Dopo le polemiche riguardo l’emendamento alla legge di Bilancio sulla tassazione delle auto, Luigi Di Maio tenta la mediazione: “Ho deciso di convocare un tavolo tecnico al ministero dello Sviluppo economico, per migliorare gli incentivi per l’auto elettrica, ibrida e a metano”, ha scritto il Vicepremier su Facebook. A Radio anch’io Matteo Salvini si dissocia dalla norma, intanto dicendosi “contrario ad ogni ipotesi di nuove tasse sull’auto che è già uno dei beni più tassati”.

Una nuova divergenza quindi in seno al governo con il tentativo di mediazione di Di Maio che precisa meglio i soggetti coinvolti al tavolo tecnico ministeriale. Il vicepremier grillino vuole dialogare “con i costruttori, a partire da Fca, e con le associazioni dei consumatori. Insieme troveremo la soluzione giusta per centrare due obiettivi: proteggere noi e i nostri figli dall’inquinamento, senza pesare sul portafogli”. Intanto mentre monta la polemica politica, la Cgia di Mestre ha quantificato in 50.000 i posti di lavoro a rischio a causa del rincaro delle tasse sulle auto a benzina e diesel. Senza dimenticare che anche l’Anfia si è pronunciata sul problema.

E anche il Codacons è pronto alla guerra legale contro qualsiasi nuova tassa sulle auto. L’associazione dei consumatori annuncia battaglia contro l’emendamento sulle auto: “non è possibile colpire ancora una volta gli automobilisti, che rappresentano la categoria di utenti più tartassata d’Italia. I governi che si sono succeduti negli ultimi anni hanno utilizzato gli automobilisti come “bancomat”, inserendo tasse a loro carico e aumentando le accise ogni volta che serviva reperire risorse economiche e trovare coperture finanziarie, e ancora una volta siamo in presenza di un emendamento teso a colpire unicamente tale categoria di cittadini. In tal senso la tassa sulle auto sarebbe incostituzionale perché introdurrebbe discriminazioni a danno di una sola tipologia di contribuenti e rappresenterebbe esclusivamente un sistema per fare cassa”.

“Non vogliamo assolutamente penalizzare le famiglie che oggi hanno difficoltà e a volte acquistano l’auto meno costosa col motore meno performante, come la ‘Pandarella’, come la chiama il ministro dell’Ambiente Costa, o la Punto”, si è difeso Di Maio su Facebook. Tanto meno si vuole “creare uno shock al mercato dell’auto in Italia, ai costruttori e ai lavoratori: chi può lo può dire meglio di me che sono di Pomigliano d’Arco, la mia città è cresciuta intorno a quella che fu l’Alfasud”.
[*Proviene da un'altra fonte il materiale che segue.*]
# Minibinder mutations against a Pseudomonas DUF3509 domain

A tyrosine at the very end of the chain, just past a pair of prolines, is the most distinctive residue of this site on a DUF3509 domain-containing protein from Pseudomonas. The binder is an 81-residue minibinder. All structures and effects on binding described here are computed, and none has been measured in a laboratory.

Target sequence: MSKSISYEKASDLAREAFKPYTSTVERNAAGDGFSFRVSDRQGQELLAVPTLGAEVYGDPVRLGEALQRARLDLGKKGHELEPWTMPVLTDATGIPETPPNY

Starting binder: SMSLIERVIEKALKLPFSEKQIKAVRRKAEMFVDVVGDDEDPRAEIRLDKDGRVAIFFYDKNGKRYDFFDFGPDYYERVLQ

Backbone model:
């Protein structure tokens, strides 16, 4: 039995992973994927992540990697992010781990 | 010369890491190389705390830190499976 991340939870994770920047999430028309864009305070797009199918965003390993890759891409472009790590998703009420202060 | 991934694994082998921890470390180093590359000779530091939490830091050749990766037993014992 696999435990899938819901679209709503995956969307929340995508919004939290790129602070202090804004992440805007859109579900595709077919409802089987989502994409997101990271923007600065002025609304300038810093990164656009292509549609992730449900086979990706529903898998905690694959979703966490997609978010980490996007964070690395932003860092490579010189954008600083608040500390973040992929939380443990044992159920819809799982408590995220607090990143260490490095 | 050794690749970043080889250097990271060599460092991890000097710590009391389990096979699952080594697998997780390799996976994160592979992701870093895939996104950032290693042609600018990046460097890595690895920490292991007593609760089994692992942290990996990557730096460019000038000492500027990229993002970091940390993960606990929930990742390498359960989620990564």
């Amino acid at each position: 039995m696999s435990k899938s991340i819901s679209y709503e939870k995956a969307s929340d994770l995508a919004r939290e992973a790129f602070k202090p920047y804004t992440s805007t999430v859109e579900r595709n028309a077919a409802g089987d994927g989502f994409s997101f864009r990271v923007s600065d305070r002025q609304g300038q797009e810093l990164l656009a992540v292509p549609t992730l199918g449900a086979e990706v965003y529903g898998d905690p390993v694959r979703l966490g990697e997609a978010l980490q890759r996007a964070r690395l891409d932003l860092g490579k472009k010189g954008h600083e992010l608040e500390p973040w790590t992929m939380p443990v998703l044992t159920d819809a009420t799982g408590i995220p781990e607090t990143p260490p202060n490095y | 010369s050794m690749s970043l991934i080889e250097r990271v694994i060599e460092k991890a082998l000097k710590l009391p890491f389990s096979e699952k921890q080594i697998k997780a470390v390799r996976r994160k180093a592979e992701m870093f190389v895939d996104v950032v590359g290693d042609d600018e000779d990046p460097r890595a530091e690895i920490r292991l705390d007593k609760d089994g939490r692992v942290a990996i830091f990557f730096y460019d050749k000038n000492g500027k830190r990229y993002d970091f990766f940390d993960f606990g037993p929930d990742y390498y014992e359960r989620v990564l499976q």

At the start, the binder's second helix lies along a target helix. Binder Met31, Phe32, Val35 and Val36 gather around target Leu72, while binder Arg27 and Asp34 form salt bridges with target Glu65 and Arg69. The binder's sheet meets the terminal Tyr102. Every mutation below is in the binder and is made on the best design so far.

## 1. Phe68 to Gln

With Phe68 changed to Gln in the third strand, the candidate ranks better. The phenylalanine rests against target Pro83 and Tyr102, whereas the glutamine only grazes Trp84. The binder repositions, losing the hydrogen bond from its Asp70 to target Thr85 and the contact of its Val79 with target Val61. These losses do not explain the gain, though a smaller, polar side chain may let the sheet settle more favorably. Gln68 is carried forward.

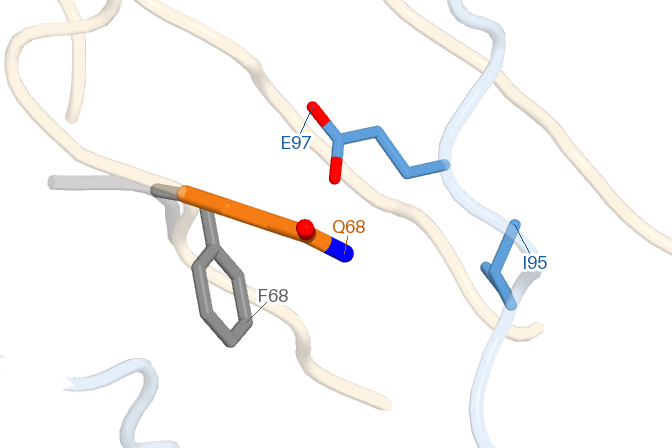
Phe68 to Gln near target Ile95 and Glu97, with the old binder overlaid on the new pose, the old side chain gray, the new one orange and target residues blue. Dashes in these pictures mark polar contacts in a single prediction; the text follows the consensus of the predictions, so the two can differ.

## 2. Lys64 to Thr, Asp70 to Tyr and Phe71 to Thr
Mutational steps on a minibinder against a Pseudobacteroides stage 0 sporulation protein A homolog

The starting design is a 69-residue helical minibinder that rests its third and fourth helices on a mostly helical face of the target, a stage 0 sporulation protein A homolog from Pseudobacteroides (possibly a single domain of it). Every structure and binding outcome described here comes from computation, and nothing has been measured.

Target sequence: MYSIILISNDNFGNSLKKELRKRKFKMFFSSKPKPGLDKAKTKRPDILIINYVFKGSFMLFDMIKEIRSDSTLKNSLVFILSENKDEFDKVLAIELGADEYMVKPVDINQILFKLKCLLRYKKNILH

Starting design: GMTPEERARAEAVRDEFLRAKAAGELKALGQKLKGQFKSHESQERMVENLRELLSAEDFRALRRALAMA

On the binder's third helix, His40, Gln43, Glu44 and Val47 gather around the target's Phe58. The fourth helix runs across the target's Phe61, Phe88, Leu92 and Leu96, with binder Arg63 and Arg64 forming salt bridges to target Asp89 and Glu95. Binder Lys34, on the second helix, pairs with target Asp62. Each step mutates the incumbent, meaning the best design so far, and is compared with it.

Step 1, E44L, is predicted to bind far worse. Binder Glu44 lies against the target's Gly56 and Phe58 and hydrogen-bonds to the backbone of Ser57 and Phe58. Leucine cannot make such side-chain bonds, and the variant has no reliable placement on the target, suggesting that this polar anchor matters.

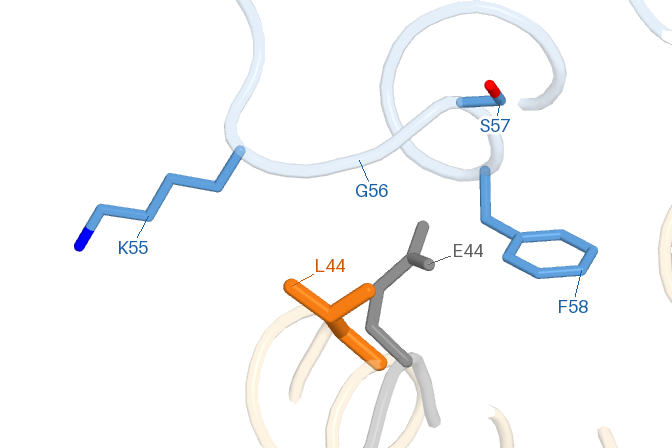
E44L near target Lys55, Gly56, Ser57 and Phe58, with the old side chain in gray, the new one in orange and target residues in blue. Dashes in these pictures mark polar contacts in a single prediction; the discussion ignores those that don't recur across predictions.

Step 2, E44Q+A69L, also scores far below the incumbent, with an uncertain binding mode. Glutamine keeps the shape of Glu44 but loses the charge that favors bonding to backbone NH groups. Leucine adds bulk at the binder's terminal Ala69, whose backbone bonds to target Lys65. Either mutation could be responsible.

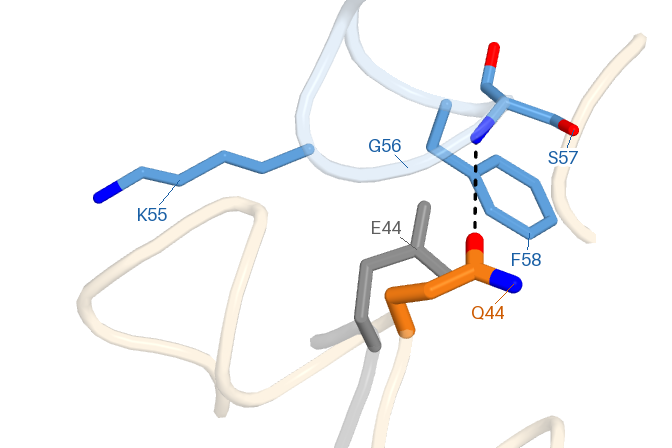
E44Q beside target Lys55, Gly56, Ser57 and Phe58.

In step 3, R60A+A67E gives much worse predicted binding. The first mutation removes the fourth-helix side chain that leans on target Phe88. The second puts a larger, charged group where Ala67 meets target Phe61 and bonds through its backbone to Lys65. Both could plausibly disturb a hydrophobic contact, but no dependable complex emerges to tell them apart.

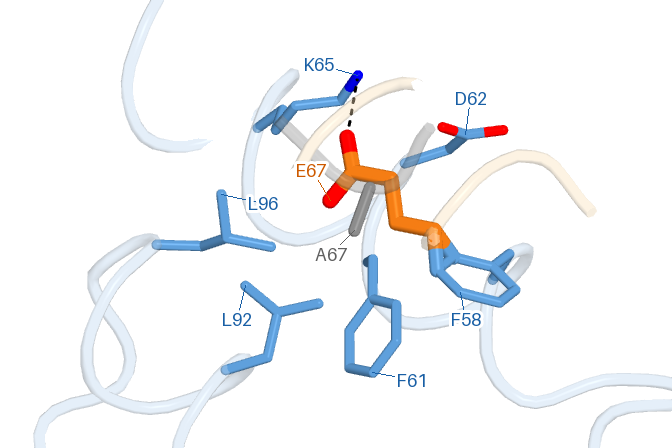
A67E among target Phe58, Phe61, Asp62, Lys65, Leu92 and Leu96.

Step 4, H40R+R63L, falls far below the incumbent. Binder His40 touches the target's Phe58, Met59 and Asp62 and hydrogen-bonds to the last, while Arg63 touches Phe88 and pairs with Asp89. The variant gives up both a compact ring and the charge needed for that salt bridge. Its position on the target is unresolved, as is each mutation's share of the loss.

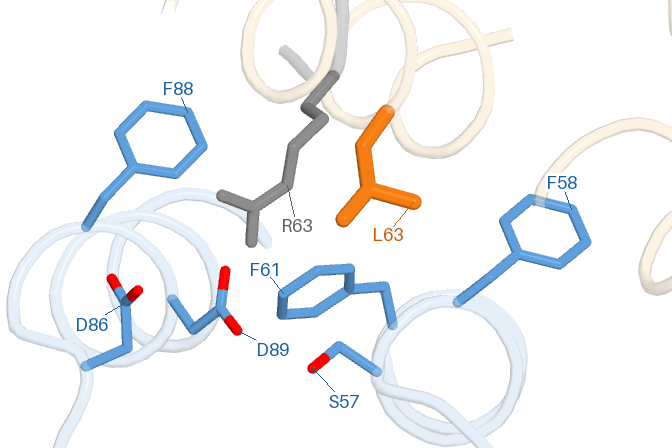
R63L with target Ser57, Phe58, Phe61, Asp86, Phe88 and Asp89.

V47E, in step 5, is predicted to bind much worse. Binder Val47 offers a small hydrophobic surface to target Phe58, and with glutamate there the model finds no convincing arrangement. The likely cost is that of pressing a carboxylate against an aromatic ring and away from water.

La norma sulle auto, ha ricordato Di Maio, “è passata in legge di Bilancio così alla Camera, ma al Senato la possiamo migliorare ancora”. Quindi, ha concluso, il tavolo con i costruttori e i consumatori annunciato in precedenza verrà fatto “al più presto, perché la legge di Bilancio va al Senato la prossima settimana”.